- [Work instructions] All lines from the line containing "F75M next to target Ile51 and Lys53." up to and including the last line of the entries must be written out exactly, with no others.
━━━
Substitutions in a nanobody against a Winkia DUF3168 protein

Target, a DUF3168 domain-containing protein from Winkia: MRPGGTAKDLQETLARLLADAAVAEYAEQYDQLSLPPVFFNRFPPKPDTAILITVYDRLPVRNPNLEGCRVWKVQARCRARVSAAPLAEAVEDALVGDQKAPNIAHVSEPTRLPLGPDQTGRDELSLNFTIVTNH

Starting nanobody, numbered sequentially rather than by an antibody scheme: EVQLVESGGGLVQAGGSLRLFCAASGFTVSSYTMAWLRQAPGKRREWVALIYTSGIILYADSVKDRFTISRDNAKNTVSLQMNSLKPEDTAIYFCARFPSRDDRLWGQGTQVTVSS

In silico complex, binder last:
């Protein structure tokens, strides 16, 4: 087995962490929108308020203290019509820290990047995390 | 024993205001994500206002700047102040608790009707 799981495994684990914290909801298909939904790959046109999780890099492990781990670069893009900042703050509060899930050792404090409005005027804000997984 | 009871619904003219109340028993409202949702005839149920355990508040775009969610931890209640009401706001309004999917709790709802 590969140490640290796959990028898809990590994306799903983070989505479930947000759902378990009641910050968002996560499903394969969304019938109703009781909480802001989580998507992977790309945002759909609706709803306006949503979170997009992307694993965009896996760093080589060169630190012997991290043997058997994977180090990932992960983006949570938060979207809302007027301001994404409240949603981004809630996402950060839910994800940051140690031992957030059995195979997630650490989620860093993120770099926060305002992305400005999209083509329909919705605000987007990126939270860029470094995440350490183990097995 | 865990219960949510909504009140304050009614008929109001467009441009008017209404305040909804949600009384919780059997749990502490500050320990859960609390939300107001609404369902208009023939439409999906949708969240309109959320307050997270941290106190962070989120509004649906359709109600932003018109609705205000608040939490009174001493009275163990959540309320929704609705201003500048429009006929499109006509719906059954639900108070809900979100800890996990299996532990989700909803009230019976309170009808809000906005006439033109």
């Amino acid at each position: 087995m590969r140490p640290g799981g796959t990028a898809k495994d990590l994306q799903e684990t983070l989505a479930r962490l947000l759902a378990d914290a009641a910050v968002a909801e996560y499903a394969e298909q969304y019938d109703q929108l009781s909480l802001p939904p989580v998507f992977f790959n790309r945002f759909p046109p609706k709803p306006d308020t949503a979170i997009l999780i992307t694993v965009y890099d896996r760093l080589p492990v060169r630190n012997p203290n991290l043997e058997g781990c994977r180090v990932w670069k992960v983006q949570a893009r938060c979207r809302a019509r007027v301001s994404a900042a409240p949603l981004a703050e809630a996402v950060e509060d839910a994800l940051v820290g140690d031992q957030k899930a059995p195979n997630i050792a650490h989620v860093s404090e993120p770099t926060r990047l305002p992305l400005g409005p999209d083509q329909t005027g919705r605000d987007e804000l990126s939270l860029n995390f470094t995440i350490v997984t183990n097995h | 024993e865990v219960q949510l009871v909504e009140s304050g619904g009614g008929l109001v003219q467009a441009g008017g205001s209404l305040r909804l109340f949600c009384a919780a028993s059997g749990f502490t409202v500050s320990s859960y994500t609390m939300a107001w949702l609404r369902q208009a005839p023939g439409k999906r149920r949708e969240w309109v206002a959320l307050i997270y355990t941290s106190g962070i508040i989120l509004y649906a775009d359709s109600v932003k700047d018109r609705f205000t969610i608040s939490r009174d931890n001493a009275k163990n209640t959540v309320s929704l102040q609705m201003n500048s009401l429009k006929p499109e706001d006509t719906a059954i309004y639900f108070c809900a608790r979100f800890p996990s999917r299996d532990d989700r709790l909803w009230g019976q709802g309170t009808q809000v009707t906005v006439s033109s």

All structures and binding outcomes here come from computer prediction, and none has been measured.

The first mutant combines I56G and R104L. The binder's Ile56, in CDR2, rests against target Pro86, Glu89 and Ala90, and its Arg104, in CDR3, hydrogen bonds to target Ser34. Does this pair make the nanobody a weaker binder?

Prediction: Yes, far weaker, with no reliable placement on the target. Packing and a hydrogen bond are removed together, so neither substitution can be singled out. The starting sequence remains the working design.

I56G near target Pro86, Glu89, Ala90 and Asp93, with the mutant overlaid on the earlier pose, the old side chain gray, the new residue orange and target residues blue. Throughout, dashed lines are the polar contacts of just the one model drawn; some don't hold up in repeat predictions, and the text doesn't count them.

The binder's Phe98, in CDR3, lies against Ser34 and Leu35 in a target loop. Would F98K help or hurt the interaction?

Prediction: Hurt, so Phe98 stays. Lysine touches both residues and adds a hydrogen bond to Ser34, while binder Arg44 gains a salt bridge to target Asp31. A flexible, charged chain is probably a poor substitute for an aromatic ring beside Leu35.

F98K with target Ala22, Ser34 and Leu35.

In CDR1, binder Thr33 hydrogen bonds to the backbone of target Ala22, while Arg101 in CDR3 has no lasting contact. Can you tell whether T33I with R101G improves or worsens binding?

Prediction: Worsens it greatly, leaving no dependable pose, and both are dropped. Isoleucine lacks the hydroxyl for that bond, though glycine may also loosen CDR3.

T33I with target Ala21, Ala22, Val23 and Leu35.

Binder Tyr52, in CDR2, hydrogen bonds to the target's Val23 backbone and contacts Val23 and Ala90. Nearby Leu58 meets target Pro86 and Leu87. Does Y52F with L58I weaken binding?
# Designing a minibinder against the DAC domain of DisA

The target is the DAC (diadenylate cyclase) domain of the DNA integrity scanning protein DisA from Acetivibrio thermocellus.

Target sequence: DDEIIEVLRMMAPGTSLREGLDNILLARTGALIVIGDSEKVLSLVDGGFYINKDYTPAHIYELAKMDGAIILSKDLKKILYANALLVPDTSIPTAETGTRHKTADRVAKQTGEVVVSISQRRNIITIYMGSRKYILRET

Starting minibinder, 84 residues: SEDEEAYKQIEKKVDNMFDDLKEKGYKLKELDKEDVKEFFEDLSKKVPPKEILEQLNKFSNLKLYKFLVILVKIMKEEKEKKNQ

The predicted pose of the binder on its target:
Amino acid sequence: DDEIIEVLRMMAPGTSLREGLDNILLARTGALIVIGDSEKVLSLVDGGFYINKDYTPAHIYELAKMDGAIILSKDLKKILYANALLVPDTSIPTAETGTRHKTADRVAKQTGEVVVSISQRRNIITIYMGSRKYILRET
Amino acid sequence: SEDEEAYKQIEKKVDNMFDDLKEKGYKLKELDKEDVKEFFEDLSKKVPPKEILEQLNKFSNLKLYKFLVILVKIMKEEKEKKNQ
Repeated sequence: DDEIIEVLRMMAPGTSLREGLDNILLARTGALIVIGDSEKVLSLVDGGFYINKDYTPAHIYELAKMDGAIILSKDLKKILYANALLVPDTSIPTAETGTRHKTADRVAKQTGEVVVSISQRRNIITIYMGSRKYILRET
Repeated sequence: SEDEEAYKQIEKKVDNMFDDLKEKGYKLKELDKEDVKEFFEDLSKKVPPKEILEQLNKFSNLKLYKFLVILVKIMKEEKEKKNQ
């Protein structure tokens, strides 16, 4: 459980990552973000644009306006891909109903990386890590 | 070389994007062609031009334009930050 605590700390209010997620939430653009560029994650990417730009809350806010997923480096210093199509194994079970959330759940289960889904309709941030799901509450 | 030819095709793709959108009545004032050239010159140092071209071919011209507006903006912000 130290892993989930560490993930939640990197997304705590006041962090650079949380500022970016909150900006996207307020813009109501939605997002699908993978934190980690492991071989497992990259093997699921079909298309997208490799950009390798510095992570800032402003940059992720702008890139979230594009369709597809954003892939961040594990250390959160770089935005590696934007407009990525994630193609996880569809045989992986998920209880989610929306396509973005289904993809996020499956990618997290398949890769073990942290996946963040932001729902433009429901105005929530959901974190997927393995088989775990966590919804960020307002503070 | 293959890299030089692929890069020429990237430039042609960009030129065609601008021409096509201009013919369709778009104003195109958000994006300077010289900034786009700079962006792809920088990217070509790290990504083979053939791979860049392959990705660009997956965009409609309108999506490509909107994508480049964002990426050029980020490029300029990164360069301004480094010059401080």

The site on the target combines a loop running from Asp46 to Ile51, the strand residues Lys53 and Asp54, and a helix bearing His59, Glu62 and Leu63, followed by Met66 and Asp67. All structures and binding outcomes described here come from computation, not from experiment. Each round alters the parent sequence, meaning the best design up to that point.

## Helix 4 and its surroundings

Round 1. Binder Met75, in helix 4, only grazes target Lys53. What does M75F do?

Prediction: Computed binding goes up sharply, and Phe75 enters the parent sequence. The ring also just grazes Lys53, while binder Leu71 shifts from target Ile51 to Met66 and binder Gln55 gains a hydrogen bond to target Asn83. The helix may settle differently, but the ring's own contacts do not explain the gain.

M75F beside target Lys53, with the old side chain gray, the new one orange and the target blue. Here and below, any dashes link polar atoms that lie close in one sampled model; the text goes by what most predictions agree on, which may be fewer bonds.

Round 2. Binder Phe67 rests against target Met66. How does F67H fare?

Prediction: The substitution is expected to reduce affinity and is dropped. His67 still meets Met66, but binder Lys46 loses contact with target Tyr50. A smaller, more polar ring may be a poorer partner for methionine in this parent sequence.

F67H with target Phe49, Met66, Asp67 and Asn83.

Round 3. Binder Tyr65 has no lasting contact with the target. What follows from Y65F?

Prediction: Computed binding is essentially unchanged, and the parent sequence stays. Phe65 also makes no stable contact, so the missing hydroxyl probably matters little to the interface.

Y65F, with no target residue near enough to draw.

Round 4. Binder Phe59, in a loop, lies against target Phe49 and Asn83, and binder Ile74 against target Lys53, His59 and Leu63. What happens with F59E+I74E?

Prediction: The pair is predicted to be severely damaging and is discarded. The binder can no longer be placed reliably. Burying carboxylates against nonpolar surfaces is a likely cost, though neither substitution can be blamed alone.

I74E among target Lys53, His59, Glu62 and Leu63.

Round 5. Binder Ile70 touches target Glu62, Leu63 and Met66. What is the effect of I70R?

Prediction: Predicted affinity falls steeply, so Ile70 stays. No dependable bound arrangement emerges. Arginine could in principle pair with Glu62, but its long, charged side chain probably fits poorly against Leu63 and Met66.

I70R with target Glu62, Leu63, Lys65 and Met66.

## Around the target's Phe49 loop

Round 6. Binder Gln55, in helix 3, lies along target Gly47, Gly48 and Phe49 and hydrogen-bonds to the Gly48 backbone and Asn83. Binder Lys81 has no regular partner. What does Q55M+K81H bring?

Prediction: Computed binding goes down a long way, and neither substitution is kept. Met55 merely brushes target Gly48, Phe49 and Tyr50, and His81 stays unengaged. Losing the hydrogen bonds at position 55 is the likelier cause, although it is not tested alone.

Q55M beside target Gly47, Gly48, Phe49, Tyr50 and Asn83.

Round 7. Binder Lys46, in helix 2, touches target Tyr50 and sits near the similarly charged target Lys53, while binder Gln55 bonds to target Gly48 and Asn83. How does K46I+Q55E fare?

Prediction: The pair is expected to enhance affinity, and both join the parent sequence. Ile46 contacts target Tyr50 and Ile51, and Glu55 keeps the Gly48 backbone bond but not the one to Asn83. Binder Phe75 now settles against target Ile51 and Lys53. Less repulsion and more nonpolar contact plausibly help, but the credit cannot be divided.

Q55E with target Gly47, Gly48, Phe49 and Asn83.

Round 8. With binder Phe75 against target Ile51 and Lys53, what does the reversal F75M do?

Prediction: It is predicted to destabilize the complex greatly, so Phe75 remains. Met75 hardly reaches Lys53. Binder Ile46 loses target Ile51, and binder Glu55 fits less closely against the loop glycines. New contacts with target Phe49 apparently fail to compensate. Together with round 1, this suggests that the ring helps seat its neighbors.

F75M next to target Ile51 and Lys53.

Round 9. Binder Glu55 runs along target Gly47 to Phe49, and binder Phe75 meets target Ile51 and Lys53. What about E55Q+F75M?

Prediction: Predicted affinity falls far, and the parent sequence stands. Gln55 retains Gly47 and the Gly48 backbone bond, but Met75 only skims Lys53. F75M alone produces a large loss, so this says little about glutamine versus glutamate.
━━━
- [Answer to this problem]
F75M next to target Ile51 and Lys53.

Round 9. Binder Glu55 runs along target Gly47 to Phe49, and binder Phe75 meets target Ile51 and Lys53. What about E55Q+F75M?

Prediction: Predicted affinity falls far, and the parent sequence stands. Gln55 retains Gly47 and the Gly48 backbone bond, but Met75 only skims Lys53. F75M alone produces a large loss, so this says little about glutamine versus glutamate.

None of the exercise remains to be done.